Pat was a brilliant engineer, a savvy entrepreneur and a genuinely caring person. He was one of a kind.
He founded the company Oil Systems, Inc. which later became OSIsoft, and pioneered the technology that is known as “the PI system” that is used by so many large companies across the world. PI may have stood for “Process Information” at one point. The PI system also happens to be what I’ve based my career around.
PI started out as a historian, a set of programs that recorded pressures and temperatures and other measurements from oil refineries and factories and mines and so many other things (including trains). It started out on the DEC VAX and moved to Windows NT 3.51 and Unix and now runs on Windows and “in the cloud” and integrates well with pretty much every significant software system on the planet.
It’s great technology and I work with it every day. Pat started it and helped make it successful.
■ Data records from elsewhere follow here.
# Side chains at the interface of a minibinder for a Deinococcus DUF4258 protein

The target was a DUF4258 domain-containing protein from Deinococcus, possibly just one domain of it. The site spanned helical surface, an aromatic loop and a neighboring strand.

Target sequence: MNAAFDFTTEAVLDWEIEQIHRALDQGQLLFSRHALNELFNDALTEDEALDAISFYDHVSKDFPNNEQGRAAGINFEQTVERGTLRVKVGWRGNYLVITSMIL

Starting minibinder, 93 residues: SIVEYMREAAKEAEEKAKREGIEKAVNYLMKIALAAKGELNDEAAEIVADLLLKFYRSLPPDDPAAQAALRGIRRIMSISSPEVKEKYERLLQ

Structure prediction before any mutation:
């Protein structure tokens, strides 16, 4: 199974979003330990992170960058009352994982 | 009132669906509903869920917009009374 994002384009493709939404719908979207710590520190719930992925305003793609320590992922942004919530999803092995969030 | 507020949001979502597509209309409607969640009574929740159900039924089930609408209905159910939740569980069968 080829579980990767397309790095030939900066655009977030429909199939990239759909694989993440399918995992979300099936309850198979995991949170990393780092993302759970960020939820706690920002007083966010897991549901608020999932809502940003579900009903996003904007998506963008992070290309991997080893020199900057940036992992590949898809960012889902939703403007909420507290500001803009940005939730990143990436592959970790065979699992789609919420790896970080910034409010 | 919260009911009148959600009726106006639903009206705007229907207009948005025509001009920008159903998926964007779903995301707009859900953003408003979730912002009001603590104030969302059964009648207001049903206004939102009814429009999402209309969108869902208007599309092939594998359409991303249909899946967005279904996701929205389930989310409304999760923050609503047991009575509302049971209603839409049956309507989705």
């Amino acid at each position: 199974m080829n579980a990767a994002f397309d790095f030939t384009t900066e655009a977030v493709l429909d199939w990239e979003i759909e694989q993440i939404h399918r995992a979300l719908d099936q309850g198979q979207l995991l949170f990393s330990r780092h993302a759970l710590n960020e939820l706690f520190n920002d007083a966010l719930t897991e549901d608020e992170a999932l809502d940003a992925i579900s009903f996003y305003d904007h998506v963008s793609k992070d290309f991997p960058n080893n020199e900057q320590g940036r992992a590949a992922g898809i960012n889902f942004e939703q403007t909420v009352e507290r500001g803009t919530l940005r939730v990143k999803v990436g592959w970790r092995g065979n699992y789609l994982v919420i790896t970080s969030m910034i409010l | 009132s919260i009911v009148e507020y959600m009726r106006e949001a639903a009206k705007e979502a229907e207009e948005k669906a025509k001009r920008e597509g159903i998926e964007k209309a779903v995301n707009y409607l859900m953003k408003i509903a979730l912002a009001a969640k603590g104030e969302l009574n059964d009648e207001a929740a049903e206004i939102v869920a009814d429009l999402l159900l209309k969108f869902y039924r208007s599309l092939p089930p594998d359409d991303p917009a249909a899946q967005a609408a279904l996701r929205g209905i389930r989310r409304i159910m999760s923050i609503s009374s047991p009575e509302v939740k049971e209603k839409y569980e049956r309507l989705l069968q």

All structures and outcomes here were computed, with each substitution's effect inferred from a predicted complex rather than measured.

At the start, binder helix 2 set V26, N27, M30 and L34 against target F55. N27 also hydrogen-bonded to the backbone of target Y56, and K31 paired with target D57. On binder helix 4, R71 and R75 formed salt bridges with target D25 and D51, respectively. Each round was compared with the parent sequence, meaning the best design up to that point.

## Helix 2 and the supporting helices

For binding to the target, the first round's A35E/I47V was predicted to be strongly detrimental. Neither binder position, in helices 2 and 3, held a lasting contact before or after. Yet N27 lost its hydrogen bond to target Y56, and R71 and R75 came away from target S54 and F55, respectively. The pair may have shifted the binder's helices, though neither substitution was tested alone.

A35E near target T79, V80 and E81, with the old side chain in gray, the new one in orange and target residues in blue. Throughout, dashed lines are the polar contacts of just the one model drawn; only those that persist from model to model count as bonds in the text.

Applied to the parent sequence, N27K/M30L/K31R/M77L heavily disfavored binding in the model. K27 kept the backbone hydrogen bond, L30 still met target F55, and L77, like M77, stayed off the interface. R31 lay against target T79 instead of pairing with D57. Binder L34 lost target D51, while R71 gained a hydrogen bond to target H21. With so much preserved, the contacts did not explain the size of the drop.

OSIsoft hosted annual user conferences, usually in San Francisco across the Bay from their offices in San Leandro, California. I was able to attend several in SF as well as one in Monterey, and a few European conferences as well. They were fantastic conferences, and one of the kickoff speeches was delivered by Pat, where he would offer his insights into the industry and where he saw it going. You could tell that Pat was a smart man.
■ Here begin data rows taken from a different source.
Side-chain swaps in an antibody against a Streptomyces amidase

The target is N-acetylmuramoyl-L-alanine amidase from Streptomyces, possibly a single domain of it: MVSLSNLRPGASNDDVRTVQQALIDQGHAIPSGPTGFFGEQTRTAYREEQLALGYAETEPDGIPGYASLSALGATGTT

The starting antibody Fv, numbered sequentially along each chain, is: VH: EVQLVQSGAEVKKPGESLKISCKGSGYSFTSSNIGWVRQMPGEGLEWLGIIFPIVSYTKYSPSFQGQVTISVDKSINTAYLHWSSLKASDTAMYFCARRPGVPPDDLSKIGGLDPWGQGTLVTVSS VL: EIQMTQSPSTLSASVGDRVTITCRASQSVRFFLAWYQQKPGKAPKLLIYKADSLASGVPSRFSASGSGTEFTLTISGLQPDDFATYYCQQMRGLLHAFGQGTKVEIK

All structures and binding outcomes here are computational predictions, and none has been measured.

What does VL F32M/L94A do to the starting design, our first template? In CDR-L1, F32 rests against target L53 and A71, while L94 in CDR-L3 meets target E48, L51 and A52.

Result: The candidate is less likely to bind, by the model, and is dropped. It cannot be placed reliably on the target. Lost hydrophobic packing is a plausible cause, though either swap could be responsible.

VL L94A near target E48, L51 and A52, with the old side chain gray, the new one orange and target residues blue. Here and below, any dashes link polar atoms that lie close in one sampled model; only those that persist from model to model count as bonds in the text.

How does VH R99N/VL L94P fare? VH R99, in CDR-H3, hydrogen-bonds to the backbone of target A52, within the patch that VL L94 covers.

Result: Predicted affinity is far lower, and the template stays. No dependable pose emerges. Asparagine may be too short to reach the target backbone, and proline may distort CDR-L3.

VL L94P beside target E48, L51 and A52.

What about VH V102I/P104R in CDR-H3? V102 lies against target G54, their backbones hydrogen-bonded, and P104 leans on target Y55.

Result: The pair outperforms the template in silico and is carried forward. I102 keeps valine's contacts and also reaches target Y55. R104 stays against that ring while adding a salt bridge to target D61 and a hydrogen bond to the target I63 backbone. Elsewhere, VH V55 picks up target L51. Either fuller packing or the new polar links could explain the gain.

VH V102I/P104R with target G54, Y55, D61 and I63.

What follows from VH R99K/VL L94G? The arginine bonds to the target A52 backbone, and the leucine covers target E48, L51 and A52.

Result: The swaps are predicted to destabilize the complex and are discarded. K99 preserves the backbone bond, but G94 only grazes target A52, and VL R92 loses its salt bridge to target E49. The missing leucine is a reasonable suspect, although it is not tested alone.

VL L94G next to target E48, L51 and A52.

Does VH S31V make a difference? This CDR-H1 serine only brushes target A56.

OSIsoft has been a very technical company. They had excellent technical support, 24/7/365. Their software did what it was supposed to, without being bloated, and PI connects with everything.
I am writing about OSIsoft in the past tense because it was acquired by AVEVA a couple of years ago. Almost all of OSIsoft’s identity has been replaced by AVEVA’s.
I have never worked for OSIsoft and I might have exchanged a dozen words with Pat over the years, but I have worked with his software and company since 1998 and you pick things up. Pat was well liked by his customers and by his employees.
Pat eventually stepped back from the day to day operation of the company, probably recognizing that OSIsoft had grown too large for the informal structure it started with. He continued to be active with the company, both in front of the crowd giving talks and behind the scenes.
I will miss Pat at conferences and I know many, many people will as well. My condolences to Pat’s family and the vast extended family of employees and customers that he affected in such a positive way.
This is such a wonderful tribute to a funny, brilliant, and kind man. Pat directly changed the course of thousands of lives (mine included) and no doubt improved the lives of millions through the care he took to maintain a pure vision. RIP Pat.
Hi Nick, thanks for commenting and good to hear from you. Your voice was a familiar presence on many OSIsoft videos!